Falling victim to the old proverb

I judged this book by it's cover

I judged this book by it’s cover

This book was horrible, but then I suppose I can’t only review the good stuff. In the case of this story, I fell victim to the old proverb “never judge a book by it’s cover”. This cover is what caught my attention, and the idea for the story: an orphan who works through life using food, during one of the most tense periods in French history,  is a great one.

What I found with this book is that it was too rushed. One minute the lead character is 2, then 6 then before you blink he’s married with kids. The pace leaves no space for intimacy or acquaintance with any of the characters. What I also found is that although the book is supposed to revolve around Jean Marie (the main characters) unusual pallet and passion for food, the author doesn’t seem to carry any passion for food, which leaves the main theme of the story wanting.

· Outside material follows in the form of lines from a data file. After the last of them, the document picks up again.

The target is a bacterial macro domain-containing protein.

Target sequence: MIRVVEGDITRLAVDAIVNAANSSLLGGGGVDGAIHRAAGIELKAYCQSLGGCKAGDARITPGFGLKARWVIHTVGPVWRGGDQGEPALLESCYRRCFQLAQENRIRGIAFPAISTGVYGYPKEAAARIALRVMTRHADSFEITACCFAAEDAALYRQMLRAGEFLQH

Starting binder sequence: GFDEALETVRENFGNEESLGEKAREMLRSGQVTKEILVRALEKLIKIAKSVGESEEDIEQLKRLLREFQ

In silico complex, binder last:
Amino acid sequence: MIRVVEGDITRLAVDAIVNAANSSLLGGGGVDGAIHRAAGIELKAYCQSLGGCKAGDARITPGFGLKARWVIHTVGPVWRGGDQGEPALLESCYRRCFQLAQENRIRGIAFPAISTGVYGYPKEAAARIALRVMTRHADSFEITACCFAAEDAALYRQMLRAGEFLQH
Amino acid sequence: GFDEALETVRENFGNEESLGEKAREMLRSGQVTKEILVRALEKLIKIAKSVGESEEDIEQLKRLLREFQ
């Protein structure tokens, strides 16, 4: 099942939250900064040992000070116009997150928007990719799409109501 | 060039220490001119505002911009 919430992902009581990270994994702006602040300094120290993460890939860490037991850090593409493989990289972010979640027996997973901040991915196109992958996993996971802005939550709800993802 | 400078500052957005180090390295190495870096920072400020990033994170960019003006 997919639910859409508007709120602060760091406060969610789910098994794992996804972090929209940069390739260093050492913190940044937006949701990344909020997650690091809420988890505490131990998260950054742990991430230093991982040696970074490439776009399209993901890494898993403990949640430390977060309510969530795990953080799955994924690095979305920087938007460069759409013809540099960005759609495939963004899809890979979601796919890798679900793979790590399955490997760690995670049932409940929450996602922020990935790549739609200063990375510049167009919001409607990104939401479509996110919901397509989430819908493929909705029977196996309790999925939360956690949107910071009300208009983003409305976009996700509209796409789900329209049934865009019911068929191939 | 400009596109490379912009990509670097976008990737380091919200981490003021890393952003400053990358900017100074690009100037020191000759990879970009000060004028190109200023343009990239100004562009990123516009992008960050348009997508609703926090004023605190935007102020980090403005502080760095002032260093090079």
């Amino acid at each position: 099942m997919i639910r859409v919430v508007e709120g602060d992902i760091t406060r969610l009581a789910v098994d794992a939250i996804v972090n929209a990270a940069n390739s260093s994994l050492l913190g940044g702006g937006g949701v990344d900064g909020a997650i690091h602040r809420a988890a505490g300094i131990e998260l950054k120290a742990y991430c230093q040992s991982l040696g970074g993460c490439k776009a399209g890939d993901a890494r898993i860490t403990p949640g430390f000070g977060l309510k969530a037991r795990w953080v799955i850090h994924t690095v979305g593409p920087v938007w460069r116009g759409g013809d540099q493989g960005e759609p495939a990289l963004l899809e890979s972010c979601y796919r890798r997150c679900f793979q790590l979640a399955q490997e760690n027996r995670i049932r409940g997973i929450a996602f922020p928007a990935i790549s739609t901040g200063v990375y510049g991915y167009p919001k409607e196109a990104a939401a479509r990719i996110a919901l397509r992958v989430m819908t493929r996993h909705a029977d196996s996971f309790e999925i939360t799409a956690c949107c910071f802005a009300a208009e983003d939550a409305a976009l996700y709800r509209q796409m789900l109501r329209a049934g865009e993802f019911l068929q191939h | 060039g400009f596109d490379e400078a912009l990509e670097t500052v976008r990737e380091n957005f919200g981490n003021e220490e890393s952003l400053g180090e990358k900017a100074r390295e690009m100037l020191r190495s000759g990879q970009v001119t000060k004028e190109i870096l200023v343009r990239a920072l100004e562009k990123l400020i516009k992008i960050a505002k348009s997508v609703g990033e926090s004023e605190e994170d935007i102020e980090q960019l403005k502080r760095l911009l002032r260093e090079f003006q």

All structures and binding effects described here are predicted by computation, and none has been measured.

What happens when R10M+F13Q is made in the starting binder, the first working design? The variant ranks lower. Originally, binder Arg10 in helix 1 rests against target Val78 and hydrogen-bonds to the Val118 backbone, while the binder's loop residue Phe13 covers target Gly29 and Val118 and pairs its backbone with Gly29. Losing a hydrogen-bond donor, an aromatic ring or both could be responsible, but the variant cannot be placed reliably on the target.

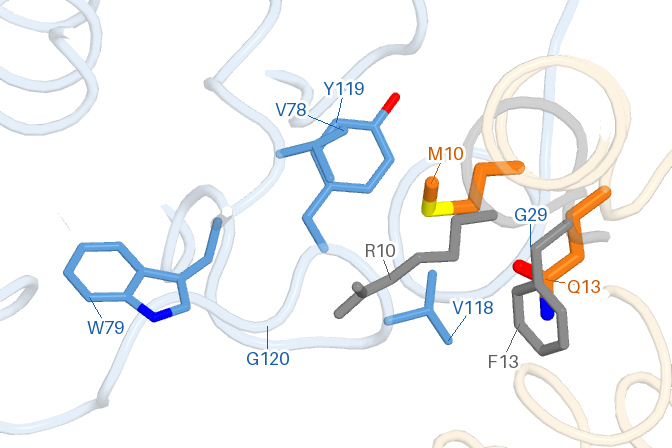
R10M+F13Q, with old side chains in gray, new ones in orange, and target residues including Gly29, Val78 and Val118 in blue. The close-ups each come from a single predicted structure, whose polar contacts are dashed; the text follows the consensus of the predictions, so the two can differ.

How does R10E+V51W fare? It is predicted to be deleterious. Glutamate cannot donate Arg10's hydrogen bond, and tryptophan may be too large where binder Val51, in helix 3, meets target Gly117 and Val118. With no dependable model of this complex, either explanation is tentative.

Grimwood, it must be said, does a good job painting the crude extravagance of French Court at that time, he is familiar with French culture as he lives there for part of the year, but I feel that the book could have been placed during the revolution rather than just before it. Ultimately you have to just read it and decide for your self.

I would pair this with a wine that will compensate for the disappointment that this somewhat disturbing tale is. Try the deelish Flagstone Noon Gun, which the winemaker describes as ” mom’s plonk” but it’s much better than that, a flavoursome blend of  Chenin Blanc, Sauvignon Blanc and Viognier.